BASF CORPORATION v. SNF HOLDING COMPANY
Before Lourie, Moore, and Chen. Appeal from the United States District Court for the Southern District of Georgia.
Summary: A third party’s sale of products made by a secret process may not create a bar to another inventor patenting the process under pre-AIA § 102, unless the essential features of the claimed process are embodied in a product sold or offered for sale before the critical date.
BASF Corporation (“BASF”) filed a complaint in District Court alleging infringement of its patent directed to an improved process for preparing high-molecular-weight polymers by the Defendants. Defendants filed a motion for summary judgment, arguing unpatentability under pre-AIA § 102(a) and § 102(b). Defendants asserted that a third party’s (Sanyo) process for manufacturing preparing high-molecular-weight polymers anticipated and rendered obvious claims in the BASF patent, and that Sanyo had entered into an exclusive license allowing another to make, use, and sell its polymers in the Americas. The licensee was obligated to protect the secrecy of Sanyo’s confidential information for ten years and was only allowed to disclose such information to its employees and subcontractors to the extent necessary to build and operate the plant. Based on the Sanyo License agreement, the district court granted SNF’s motion for summary judgment on all issues. BASF appealed.
On appeal, BASF argued the district court misinterpreted the phrase “known or used” in § 102(a) and erroneously disregarded the confidentiality of the licensee’s knowledge and use. The Court agreed with BASF, stating the “known or used” prong of § 102(a) means “knowledge or use which is accessible to the public.” As such, prior knowledge or use that is not accessible to the public upon reasonable inquiry confers no benefit on the public, and thus does not suffice as a defense under § 102(a).
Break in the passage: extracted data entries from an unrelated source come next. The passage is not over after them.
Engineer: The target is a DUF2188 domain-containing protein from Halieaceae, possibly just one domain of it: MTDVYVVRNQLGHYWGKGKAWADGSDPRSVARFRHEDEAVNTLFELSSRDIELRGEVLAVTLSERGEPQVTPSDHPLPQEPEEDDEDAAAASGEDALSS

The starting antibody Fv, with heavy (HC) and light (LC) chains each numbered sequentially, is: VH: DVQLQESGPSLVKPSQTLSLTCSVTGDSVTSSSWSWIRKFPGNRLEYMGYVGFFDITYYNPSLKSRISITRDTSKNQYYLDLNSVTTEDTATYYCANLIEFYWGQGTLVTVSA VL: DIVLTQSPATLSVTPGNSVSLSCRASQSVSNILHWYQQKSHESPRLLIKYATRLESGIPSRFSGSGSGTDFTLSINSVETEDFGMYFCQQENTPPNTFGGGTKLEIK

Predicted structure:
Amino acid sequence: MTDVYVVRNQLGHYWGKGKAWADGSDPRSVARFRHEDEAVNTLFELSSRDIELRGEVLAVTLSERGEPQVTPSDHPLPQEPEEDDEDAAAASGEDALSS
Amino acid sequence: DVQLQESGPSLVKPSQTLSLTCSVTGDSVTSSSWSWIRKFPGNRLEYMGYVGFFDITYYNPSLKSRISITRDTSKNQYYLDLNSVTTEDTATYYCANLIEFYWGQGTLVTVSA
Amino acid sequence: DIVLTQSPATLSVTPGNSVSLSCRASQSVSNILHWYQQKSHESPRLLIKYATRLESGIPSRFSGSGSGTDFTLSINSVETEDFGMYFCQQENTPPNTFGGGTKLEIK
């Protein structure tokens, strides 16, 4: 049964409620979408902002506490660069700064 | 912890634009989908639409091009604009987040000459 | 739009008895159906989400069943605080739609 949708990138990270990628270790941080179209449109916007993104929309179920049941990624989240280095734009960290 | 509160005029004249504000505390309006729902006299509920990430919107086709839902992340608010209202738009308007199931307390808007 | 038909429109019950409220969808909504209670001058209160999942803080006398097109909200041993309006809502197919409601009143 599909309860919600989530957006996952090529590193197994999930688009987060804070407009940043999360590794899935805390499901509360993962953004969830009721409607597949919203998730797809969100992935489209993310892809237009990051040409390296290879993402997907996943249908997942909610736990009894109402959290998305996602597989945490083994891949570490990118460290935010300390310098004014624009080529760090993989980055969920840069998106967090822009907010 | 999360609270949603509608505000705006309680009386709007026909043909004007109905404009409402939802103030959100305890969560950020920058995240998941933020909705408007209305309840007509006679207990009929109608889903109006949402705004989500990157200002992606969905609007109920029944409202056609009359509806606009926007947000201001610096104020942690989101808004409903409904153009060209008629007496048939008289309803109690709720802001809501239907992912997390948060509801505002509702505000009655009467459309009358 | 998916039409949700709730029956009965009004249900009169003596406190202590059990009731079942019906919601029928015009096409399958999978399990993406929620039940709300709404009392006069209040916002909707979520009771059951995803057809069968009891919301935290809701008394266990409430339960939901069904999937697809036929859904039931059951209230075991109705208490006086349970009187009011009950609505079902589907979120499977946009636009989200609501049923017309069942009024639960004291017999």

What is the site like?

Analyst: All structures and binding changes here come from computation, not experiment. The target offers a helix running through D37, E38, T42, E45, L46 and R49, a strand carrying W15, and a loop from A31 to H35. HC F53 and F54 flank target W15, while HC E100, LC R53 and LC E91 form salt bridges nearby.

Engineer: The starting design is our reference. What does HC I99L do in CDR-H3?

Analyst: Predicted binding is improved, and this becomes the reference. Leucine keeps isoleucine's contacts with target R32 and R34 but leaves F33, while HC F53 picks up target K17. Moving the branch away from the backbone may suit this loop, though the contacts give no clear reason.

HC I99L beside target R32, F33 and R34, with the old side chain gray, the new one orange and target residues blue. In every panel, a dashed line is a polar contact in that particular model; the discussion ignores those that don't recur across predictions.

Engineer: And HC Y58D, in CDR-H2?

BASF next argued that the district court misinterpreted the public-use bar of § 102(b) to apply to a third party’s secret commercial use. The Court agreed with BASF, stating the public-use bar only applies to uses “not purposely hidden.” The Court also stated a third party’s sale of products made by a secret process does not create a bar to another inventor patenting the process. Finally, BASF argued that neither the Sanyo license agreement itself, nor the acquisition of the licensee by another company, is a sale of the invention within the meaning of § 102(b). The Court agreed, noting that although in certain circumstances, a process may be sold in a manner which triggers the on-sale bar, in this case, the essential features of the claimed process were not embodied in a product sold or offered for sale before the critical date. The Court ultimately determined that the record reveals genuine issues of fact as to whether the Sanyo process was “known or used” or was publicly used in accordance with the Court’s guidance and remanded for further proceedings.